_AIM OF THE EXERCISE_: Take the material below and extract the lines from the one with "W to F at position 49 and" through the one with "Tutor: Predicted to", word for word, without pictures.

======== DATA SHOWN

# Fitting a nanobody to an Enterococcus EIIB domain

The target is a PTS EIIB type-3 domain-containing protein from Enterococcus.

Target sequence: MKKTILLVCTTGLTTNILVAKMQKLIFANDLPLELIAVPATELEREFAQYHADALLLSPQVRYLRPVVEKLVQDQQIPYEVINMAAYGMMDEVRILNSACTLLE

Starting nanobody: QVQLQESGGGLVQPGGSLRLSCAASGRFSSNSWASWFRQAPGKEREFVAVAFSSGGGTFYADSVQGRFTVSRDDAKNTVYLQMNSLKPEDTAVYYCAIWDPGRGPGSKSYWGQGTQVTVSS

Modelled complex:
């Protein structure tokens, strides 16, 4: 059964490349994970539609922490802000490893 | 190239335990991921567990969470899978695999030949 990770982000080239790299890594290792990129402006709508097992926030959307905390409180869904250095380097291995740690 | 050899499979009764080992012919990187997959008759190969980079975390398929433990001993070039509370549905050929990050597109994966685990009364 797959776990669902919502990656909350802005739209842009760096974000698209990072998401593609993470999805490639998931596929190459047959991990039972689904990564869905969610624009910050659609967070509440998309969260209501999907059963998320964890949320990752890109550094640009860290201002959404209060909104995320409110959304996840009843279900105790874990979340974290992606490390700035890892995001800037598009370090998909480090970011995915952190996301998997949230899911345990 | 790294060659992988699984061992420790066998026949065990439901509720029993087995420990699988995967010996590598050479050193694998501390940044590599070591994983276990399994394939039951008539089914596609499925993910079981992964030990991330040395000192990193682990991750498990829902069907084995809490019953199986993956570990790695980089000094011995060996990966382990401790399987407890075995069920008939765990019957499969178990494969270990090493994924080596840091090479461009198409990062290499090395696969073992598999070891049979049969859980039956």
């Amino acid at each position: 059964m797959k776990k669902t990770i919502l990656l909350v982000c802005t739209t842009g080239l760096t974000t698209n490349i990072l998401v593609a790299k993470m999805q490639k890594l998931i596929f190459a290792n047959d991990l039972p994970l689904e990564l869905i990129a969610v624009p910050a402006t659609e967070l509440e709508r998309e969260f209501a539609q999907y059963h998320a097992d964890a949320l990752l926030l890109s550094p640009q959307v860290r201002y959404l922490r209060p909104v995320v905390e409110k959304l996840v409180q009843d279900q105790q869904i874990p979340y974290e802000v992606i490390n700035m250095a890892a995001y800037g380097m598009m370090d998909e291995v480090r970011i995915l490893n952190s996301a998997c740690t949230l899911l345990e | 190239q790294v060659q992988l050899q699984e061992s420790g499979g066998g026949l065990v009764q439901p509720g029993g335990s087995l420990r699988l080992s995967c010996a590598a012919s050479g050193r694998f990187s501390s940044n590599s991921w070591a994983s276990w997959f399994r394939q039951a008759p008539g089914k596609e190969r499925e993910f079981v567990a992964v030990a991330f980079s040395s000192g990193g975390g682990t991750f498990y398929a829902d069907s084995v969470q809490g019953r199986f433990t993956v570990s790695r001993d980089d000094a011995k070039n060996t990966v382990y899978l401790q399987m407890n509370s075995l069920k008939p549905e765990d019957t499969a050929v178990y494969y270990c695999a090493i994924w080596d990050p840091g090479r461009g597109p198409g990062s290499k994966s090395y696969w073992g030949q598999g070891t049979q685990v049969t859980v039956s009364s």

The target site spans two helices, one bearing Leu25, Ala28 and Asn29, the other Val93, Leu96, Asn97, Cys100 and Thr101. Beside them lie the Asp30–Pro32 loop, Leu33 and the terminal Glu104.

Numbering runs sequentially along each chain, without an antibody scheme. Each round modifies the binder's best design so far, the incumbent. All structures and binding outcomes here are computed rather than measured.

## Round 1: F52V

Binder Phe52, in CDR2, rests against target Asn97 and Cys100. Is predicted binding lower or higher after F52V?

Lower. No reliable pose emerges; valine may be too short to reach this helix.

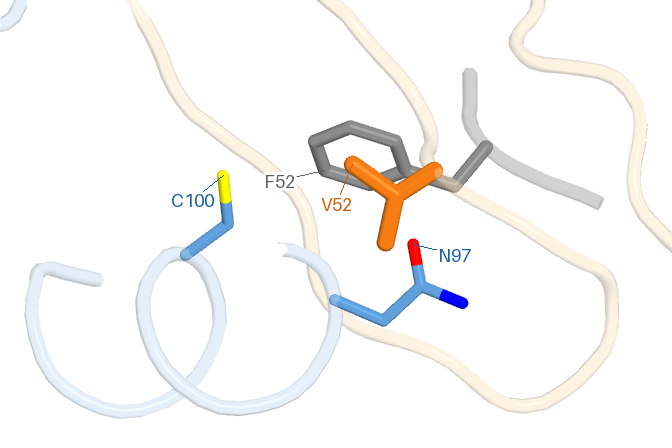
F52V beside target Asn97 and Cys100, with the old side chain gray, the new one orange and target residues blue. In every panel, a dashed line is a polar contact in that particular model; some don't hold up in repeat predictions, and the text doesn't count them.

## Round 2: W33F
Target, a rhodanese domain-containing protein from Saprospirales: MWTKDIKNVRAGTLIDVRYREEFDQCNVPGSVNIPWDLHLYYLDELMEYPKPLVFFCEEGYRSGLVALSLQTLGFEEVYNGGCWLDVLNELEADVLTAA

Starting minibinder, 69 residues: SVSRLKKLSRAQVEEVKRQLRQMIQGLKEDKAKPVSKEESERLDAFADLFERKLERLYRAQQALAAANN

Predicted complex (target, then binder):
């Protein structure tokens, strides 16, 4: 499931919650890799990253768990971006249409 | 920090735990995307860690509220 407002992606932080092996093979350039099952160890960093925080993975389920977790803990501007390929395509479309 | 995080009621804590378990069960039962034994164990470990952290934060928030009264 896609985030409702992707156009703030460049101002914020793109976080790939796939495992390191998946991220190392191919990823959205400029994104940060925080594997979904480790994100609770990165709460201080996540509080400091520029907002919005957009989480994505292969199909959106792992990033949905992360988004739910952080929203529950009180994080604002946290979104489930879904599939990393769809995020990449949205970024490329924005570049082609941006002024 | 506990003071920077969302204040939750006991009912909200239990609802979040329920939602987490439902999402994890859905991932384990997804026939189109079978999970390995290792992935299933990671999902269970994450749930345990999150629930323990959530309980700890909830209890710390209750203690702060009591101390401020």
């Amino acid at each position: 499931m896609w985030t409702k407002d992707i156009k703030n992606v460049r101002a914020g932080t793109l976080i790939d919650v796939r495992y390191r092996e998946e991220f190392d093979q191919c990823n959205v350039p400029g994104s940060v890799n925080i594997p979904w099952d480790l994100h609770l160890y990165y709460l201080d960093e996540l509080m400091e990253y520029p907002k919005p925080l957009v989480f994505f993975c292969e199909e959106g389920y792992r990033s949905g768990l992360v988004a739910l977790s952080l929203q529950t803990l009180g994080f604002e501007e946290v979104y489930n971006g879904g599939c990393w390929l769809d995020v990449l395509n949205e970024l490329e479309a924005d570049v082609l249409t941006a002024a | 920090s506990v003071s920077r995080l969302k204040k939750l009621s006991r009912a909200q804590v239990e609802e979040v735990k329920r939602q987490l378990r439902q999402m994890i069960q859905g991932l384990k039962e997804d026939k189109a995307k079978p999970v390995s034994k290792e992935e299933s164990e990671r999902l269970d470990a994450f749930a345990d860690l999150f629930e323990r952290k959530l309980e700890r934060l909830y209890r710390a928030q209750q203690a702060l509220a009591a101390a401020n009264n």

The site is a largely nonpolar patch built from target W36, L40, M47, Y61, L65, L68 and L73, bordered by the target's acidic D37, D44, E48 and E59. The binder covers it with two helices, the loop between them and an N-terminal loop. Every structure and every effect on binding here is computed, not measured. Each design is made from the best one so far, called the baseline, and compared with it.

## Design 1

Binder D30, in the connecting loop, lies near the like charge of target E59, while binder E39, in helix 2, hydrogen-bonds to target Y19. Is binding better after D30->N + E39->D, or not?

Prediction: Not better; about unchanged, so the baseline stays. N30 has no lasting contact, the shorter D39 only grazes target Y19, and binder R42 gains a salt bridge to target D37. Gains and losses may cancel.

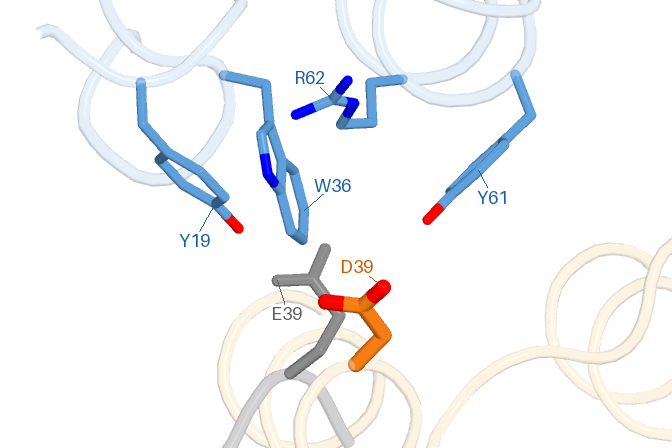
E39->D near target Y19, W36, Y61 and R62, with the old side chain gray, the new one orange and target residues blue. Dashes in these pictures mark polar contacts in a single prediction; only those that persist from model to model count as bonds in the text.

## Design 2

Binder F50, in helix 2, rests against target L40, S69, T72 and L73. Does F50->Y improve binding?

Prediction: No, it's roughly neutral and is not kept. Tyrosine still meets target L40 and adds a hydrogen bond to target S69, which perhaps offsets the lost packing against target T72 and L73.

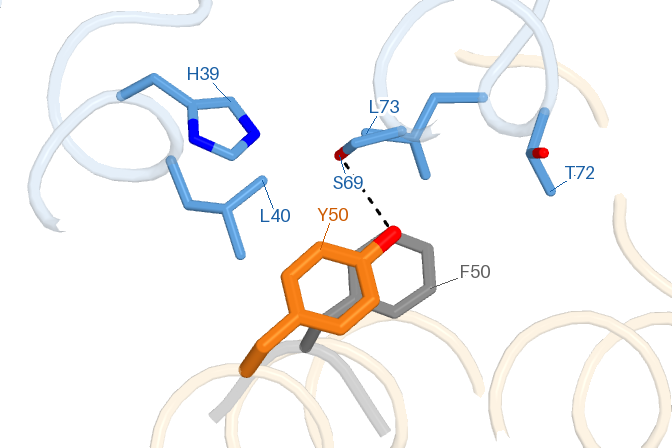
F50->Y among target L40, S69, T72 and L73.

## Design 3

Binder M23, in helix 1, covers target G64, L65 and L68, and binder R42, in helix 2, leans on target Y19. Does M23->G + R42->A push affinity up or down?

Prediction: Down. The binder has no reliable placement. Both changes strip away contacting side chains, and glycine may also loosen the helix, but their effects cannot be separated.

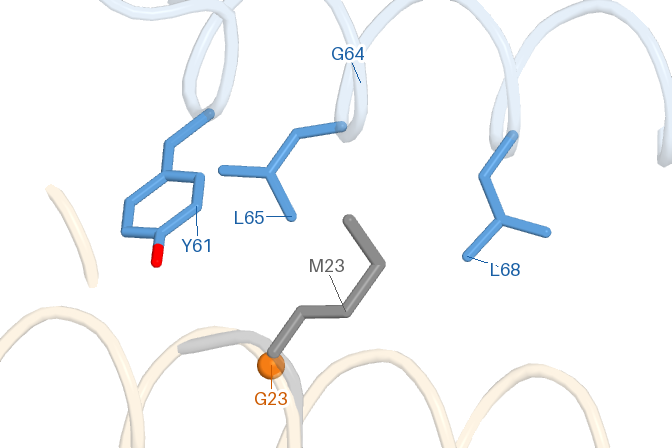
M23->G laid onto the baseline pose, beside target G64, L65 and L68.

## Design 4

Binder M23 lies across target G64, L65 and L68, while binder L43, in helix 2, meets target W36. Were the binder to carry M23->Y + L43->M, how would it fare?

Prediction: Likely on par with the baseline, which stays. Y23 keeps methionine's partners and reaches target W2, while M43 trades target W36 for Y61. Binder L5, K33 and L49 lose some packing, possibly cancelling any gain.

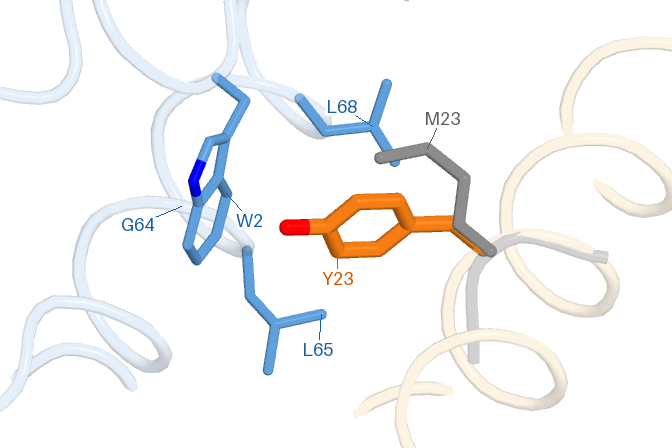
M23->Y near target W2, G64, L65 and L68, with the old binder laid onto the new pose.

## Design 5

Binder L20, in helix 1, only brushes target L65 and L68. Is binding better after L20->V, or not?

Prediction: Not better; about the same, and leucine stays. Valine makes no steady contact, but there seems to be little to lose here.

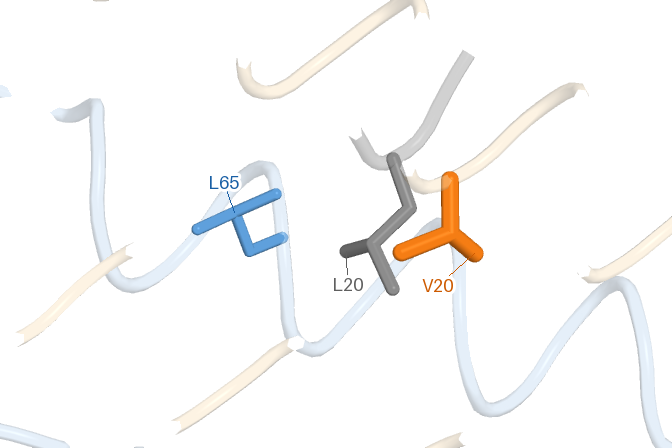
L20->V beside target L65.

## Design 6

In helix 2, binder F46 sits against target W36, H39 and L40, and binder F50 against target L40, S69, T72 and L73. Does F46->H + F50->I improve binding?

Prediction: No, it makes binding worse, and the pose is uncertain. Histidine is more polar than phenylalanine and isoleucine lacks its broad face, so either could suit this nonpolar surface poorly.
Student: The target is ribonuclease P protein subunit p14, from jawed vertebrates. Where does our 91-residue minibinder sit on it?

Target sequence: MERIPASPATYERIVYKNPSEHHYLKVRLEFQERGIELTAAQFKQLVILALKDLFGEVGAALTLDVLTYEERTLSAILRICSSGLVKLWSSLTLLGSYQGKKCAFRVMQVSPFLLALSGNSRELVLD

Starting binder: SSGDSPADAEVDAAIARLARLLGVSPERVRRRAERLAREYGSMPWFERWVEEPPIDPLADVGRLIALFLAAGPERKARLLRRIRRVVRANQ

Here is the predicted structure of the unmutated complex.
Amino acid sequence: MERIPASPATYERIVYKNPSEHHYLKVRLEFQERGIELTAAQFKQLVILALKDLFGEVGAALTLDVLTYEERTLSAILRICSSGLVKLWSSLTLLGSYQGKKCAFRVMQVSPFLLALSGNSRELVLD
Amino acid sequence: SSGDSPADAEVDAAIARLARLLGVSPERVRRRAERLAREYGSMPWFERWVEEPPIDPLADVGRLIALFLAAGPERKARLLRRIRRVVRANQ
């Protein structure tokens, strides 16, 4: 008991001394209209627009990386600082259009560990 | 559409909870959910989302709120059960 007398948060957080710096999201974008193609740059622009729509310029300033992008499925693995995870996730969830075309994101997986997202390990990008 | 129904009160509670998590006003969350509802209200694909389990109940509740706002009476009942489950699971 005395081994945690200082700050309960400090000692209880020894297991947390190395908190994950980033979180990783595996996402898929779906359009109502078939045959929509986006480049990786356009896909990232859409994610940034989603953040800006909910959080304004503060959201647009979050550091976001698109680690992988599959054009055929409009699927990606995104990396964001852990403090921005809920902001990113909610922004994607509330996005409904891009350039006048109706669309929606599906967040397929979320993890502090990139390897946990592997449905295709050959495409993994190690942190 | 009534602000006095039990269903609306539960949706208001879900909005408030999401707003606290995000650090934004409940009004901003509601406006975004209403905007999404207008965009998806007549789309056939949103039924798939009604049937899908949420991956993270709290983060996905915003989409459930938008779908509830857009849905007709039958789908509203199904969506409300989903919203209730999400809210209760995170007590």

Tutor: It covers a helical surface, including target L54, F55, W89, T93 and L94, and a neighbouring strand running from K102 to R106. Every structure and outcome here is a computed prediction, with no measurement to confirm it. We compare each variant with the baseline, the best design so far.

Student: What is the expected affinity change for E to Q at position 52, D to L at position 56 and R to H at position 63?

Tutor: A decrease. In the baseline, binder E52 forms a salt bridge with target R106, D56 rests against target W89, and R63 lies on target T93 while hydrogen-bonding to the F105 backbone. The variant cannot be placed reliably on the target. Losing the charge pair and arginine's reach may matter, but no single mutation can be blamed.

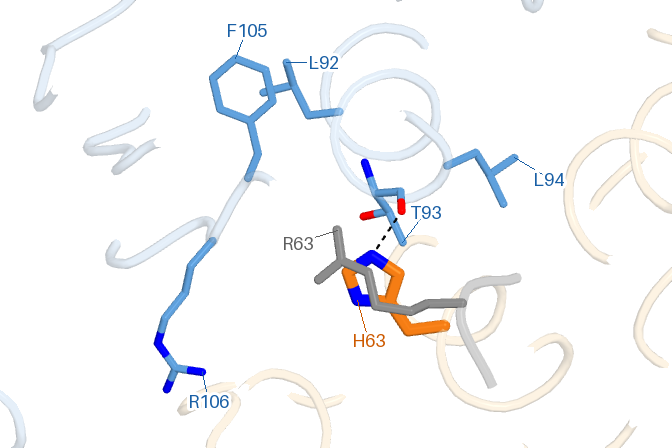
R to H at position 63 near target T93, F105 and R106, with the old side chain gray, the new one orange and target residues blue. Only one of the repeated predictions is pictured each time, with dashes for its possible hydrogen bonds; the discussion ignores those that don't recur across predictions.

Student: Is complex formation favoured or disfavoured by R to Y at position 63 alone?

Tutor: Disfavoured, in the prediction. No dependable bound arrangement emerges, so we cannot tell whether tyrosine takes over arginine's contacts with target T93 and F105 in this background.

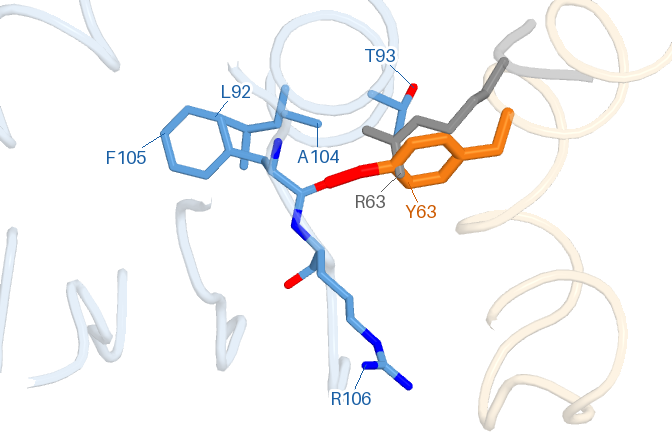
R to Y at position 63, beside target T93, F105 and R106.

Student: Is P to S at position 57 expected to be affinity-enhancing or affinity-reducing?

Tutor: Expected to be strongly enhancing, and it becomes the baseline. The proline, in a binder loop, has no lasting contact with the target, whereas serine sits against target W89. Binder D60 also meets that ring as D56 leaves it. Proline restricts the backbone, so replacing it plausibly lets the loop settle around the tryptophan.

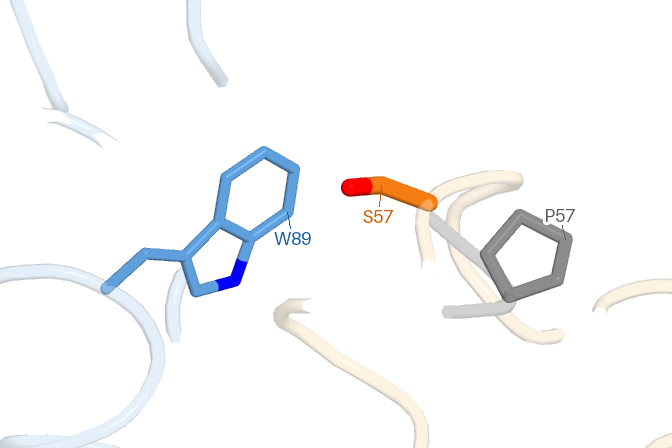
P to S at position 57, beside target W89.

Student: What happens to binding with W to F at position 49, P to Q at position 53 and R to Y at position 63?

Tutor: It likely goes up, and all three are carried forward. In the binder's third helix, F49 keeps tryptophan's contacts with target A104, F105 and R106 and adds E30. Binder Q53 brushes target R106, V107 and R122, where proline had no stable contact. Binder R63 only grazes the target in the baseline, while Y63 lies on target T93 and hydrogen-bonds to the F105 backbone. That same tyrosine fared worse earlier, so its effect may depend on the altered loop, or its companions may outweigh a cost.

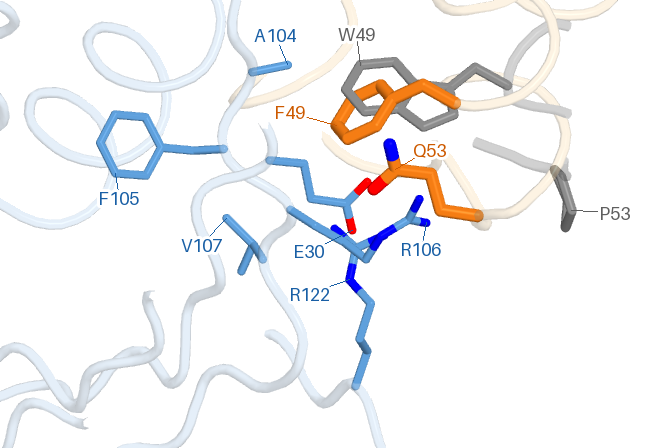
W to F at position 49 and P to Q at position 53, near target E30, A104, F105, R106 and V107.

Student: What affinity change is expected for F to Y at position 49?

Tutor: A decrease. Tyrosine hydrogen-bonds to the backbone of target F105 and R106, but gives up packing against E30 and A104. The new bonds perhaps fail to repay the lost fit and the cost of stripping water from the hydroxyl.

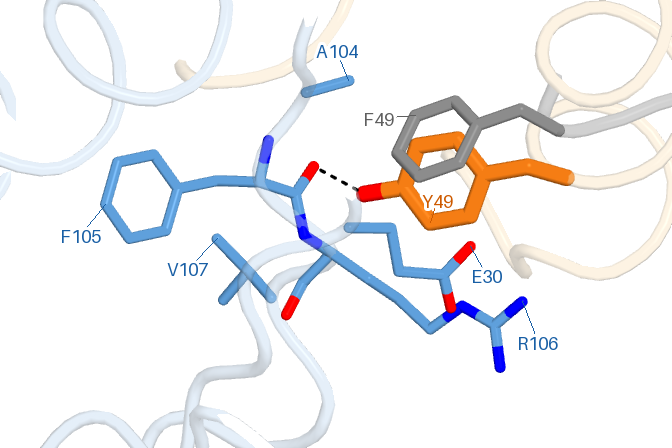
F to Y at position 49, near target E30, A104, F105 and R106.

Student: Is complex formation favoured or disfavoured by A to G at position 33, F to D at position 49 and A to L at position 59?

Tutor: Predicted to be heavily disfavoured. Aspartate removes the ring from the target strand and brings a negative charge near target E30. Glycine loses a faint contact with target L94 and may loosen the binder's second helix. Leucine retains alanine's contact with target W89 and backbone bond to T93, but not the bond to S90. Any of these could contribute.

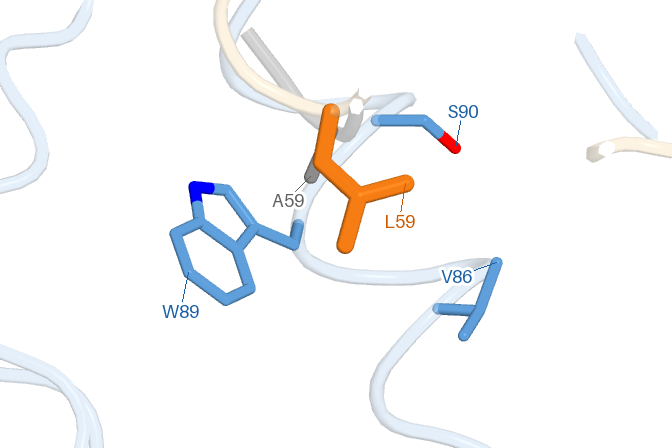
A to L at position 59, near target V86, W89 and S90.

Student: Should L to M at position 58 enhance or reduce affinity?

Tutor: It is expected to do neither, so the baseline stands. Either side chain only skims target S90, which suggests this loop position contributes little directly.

================

_RESULT OF THE EXERCISE_:
W to F at position 49 and P to Q at position 53, near target E30, A104, F105, R106 and V107.

Student: What affinity change is expected for F to Y at position 49?

Tutor: A decrease. Tyrosine hydrogen-bonds to the backbone of target F105 and R106, but gives up packing against E30 and A104. The new bonds perhaps fail to repay the lost fit and the cost of stripping water from the hydroxyl.

F to Y at position 49, near target E30, A104, F105 and R106.

Student: Is complex formation favoured or disfavoured by A to G at position 33, F to D at position 49 and A to L at position 59?

Tutor: Predicted to be heavily disfavoured. Aspartate removes the ring from the target strand and brings a negative charge near target E30. Glycine loses a faint contact with target L94 and may loosen the binder's second helix. Leucine retains alanine's contact with target W89 and backbone bond to T93, but not the bond to S90. Any of these could contribute.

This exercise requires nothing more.